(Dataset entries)
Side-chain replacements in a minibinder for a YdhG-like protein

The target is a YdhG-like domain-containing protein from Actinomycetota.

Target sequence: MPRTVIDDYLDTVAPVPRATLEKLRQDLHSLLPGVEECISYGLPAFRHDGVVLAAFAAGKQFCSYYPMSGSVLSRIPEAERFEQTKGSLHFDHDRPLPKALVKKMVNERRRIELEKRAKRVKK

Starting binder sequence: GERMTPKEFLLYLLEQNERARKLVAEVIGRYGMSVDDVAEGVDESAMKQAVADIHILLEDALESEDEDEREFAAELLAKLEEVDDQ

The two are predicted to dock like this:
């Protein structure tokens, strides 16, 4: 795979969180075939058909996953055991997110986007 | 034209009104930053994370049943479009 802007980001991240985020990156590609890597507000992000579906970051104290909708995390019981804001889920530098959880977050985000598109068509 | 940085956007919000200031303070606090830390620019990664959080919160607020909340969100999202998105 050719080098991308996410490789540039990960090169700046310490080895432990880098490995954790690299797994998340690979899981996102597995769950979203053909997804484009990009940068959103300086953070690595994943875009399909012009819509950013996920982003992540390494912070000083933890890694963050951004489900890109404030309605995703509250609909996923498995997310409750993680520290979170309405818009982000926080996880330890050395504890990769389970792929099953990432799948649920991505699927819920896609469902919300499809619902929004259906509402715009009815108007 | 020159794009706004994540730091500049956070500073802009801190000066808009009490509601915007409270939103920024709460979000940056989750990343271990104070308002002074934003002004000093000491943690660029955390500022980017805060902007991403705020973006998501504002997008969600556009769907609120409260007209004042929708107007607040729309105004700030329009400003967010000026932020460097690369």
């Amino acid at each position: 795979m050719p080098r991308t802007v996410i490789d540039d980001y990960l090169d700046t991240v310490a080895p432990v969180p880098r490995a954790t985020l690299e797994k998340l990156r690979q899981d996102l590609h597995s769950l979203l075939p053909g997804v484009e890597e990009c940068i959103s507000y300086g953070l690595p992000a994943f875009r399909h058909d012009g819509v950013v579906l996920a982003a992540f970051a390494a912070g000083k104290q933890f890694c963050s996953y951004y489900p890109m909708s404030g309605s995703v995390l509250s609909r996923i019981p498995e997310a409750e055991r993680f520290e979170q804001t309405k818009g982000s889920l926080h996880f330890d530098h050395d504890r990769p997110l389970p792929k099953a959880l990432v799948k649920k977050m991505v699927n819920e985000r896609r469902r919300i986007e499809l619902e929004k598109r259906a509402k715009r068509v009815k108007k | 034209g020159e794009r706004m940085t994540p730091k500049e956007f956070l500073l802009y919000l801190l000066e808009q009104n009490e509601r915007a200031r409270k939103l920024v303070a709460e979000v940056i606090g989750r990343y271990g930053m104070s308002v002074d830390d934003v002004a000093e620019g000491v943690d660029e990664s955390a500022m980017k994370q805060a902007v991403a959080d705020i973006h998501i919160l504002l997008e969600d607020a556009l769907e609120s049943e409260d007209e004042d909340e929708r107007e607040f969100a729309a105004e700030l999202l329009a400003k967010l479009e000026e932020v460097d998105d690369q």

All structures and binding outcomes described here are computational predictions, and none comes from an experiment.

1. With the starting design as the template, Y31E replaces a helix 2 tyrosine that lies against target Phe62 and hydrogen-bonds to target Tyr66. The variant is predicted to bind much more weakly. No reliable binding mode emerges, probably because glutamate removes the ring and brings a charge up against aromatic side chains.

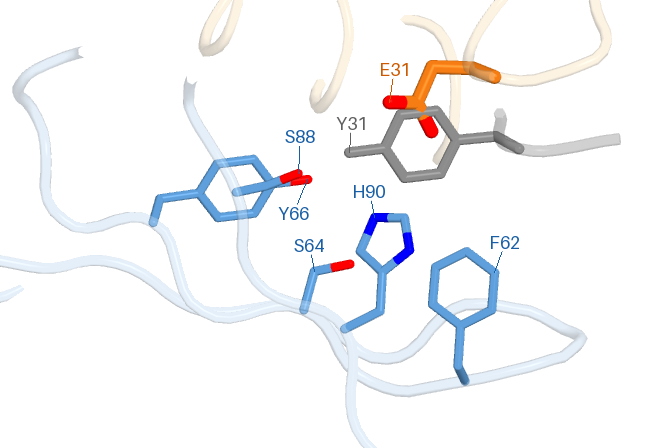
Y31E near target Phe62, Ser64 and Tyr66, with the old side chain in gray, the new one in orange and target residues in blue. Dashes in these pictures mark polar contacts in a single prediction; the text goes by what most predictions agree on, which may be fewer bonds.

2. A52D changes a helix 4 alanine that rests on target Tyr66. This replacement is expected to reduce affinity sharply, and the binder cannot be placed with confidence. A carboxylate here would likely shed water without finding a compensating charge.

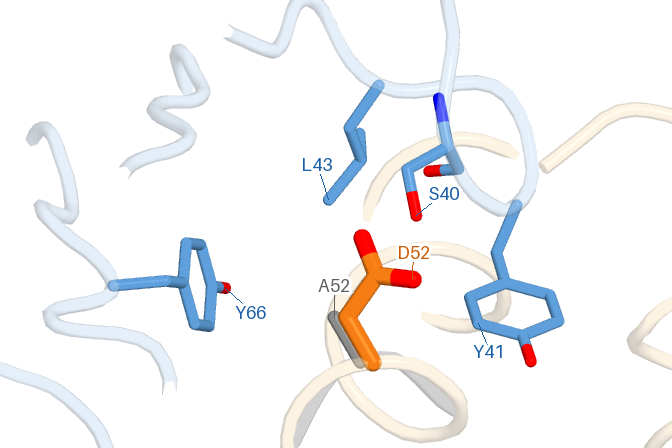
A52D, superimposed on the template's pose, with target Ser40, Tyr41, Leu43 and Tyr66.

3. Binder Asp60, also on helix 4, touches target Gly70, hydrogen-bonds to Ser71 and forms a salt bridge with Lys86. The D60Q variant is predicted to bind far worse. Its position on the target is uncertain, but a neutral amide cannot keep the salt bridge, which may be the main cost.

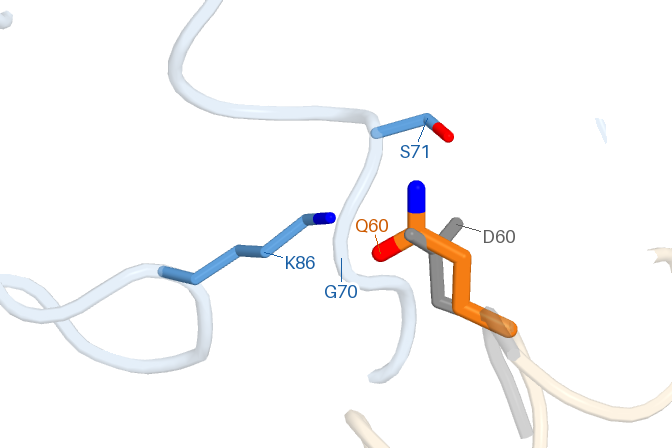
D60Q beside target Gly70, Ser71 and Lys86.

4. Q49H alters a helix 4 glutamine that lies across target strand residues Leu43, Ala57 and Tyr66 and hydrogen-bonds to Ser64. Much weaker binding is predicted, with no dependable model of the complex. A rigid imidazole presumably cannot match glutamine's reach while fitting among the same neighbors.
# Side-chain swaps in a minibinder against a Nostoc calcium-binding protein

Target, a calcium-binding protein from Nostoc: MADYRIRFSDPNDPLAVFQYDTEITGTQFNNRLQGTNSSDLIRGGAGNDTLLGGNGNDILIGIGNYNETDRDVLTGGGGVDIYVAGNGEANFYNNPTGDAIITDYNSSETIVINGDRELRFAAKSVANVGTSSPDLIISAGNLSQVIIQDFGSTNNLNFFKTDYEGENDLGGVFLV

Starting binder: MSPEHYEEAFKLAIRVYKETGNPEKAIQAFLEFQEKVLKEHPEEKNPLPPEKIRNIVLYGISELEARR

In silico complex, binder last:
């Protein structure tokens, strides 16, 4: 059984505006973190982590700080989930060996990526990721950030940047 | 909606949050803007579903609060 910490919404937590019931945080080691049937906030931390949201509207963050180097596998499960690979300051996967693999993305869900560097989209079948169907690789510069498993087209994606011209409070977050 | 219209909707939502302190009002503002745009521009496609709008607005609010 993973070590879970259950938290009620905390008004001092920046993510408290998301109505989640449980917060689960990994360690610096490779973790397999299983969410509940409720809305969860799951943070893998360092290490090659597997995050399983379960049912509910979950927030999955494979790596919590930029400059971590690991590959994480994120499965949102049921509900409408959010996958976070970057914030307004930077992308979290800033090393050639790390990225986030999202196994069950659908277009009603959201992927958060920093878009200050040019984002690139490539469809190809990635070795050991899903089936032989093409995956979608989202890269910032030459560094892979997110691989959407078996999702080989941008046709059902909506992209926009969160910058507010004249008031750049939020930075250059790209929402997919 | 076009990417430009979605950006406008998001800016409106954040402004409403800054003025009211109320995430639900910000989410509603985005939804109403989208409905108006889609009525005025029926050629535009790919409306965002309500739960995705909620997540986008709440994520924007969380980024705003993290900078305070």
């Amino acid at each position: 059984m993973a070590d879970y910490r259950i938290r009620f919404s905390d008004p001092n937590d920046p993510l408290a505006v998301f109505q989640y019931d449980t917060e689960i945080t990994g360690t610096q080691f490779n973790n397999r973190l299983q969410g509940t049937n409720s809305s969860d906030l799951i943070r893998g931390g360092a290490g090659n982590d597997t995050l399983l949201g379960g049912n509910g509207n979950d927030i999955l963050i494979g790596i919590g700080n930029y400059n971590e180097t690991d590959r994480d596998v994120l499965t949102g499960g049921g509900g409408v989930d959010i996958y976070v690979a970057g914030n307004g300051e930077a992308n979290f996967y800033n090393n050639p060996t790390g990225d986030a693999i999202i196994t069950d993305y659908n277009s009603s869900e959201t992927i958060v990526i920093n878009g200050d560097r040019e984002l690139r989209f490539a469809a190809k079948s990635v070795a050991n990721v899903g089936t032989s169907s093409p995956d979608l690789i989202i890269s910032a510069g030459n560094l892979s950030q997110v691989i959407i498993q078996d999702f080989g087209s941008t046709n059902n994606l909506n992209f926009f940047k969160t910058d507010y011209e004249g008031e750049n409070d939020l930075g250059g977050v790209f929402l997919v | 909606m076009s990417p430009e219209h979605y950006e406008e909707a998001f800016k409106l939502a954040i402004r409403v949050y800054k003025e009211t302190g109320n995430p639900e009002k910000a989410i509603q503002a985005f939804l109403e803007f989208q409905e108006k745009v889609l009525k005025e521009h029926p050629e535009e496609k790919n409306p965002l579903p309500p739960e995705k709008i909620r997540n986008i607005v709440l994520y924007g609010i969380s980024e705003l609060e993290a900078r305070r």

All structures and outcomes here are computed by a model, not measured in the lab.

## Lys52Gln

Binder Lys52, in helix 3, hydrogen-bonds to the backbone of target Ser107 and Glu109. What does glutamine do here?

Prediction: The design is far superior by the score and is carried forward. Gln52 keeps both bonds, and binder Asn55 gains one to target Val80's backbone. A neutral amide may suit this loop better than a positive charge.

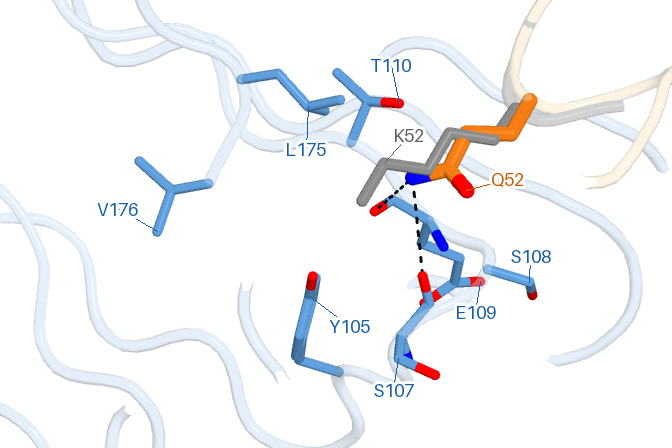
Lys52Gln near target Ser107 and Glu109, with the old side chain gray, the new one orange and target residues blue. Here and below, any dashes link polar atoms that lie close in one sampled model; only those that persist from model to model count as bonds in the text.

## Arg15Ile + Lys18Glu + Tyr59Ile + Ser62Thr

▸ Your assignment: Starting with the line that holds "# Side-chain swaps" and ending with the line that holds "In silico complex, binder", retype every line in the data above exactly, and nothing else.

▸ Result of this exercise:
# Side-chain swaps in a minibinder against a Nostoc calcium-binding protein

Target, a calcium-binding protein from Nostoc: MADYRIRFSDPNDPLAVFQYDTEITGTQFNNRLQGTNSSDLIRGGAGNDTLLGGNGNDILIGIGNYNETDRDVLTGGGGVDIYVAGNGEANFYNNPTGDAIITDYNSSETIVINGDRELRFAAKSVANVGTSSPDLIISAGNLSQVIIQDFGSTNNLNFFKTDYEGENDLGGVFLV

Starting binder: MSPEHYEEAFKLAIRVYKETGNPEKAIQAFLEFQEKVLKEHPEEKNPLPPEKIRNIVLYGISELEARR

In silico complex, binder last:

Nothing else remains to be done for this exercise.